Average Commercial Landings and Value - 2000-2009 – 207,223 lbs./$548,467
2009 Commercial Landings and Value – 220,925 lbs./$733,054
Average Recreational Landings - 2000-2009 – 127,095 lbs., 2009 – 87,994 lbs.
Status of Fisheries Management Plan (FMP) - In North Carolina, gag is currently included in the Interjurisdictional FMP, which defers to SAFMC Snapper Grouper FMP compliance requirements, which was initially approved in 1983. Amendment 4, effective in 1992, established a 20-inch total length (TL) minimum size; Amendment 9, effective 1999, increased the minimum size to 24 inches TL, created a 2-fish recreational bag and a March-April closure (bag limit only, no sale). Amendment 16 closed the spawning from January-April for both recreational and commercial fishermen, reduce the bag limit to one gag in the grouper recreational bag limit aggregate, establish a commercial quota of 352,940 lbs gutted weight, and exclude captains and crew on for-hire vessels from the recreational bag limit for groupers.

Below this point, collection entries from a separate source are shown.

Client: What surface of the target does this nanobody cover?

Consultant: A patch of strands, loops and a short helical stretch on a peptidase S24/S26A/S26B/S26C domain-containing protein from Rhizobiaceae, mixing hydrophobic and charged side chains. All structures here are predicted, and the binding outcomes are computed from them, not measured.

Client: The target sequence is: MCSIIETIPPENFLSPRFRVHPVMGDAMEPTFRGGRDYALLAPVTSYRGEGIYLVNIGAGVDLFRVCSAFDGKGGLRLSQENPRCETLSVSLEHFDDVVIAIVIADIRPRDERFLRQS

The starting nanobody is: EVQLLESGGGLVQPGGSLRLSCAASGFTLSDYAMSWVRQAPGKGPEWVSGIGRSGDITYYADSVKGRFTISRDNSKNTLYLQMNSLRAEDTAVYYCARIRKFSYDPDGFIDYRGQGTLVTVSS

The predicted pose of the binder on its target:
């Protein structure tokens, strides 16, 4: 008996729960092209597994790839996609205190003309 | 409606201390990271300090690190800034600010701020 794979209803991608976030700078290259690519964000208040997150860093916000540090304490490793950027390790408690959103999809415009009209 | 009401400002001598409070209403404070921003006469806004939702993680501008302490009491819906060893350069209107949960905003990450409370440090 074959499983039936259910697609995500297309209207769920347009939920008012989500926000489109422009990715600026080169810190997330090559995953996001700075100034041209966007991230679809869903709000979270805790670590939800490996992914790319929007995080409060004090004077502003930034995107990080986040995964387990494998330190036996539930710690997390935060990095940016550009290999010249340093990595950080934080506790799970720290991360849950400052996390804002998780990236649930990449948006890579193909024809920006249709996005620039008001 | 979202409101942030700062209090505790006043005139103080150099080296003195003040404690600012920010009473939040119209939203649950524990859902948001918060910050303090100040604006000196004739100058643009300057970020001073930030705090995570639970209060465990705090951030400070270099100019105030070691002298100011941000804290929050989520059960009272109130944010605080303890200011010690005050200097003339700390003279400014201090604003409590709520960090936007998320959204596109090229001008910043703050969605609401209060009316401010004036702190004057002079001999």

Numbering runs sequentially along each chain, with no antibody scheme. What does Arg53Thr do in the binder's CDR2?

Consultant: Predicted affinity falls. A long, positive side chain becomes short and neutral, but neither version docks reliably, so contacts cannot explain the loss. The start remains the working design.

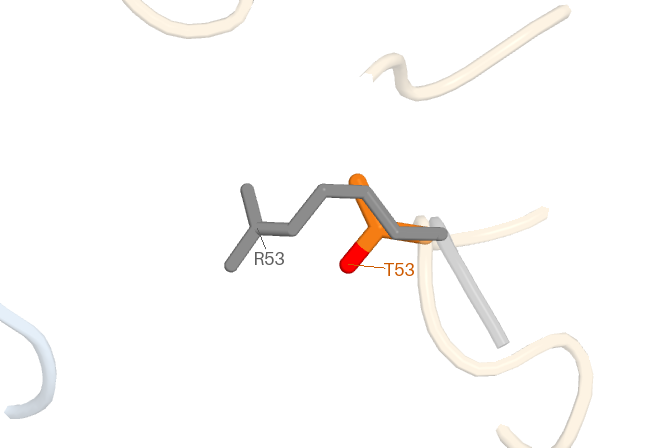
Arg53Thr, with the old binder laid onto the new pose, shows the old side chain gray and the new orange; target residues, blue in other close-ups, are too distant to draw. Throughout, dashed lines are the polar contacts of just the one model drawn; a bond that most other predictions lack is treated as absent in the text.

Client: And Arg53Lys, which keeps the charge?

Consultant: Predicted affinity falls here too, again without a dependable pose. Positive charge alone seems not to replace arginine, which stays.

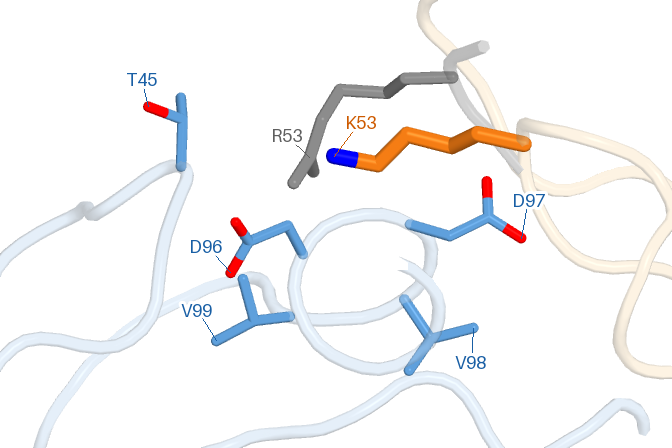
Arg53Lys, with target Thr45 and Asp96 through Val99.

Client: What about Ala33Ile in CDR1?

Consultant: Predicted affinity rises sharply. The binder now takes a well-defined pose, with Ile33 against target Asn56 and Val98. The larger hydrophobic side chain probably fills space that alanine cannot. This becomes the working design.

Research and Data Needs - Develop juvenile index, assess release mortality values, conduct population assessment, expand age and growth studies, and determine migration patterns.
Current Regulations - State and federal: 24 inches TL. Commercial quota (federal)-352,940 lbs. gutted weight. Recreational bag limit-no more than 1 fish may be a gag or black grouper.
Harvest Season – Commercial and recreational closed season January through April.
Size and Age at Maturity – Gag first mature as females at 5 years, possibly 4 years, when fish are greater than 26 inches TL. Transformation to the male generally occurs around 10 years and greater than 39 inches TL.
Historical and Current Maximum Age - 22 years/30 years
Juvenile Abundance Index - None available but studies are being conducted in North Carolina and other states.
Habits and Habitats - Large juveniles and adults occur on hard or “live” bottom on the outer continental shelf. Larval gag are estuarine dependent. Spawning occurs offshore and pelagic larvae are carried into estuaries where they reside in sea grass beds or oyster rocks. The juveniles emigrate in the fall to nearshore reefs.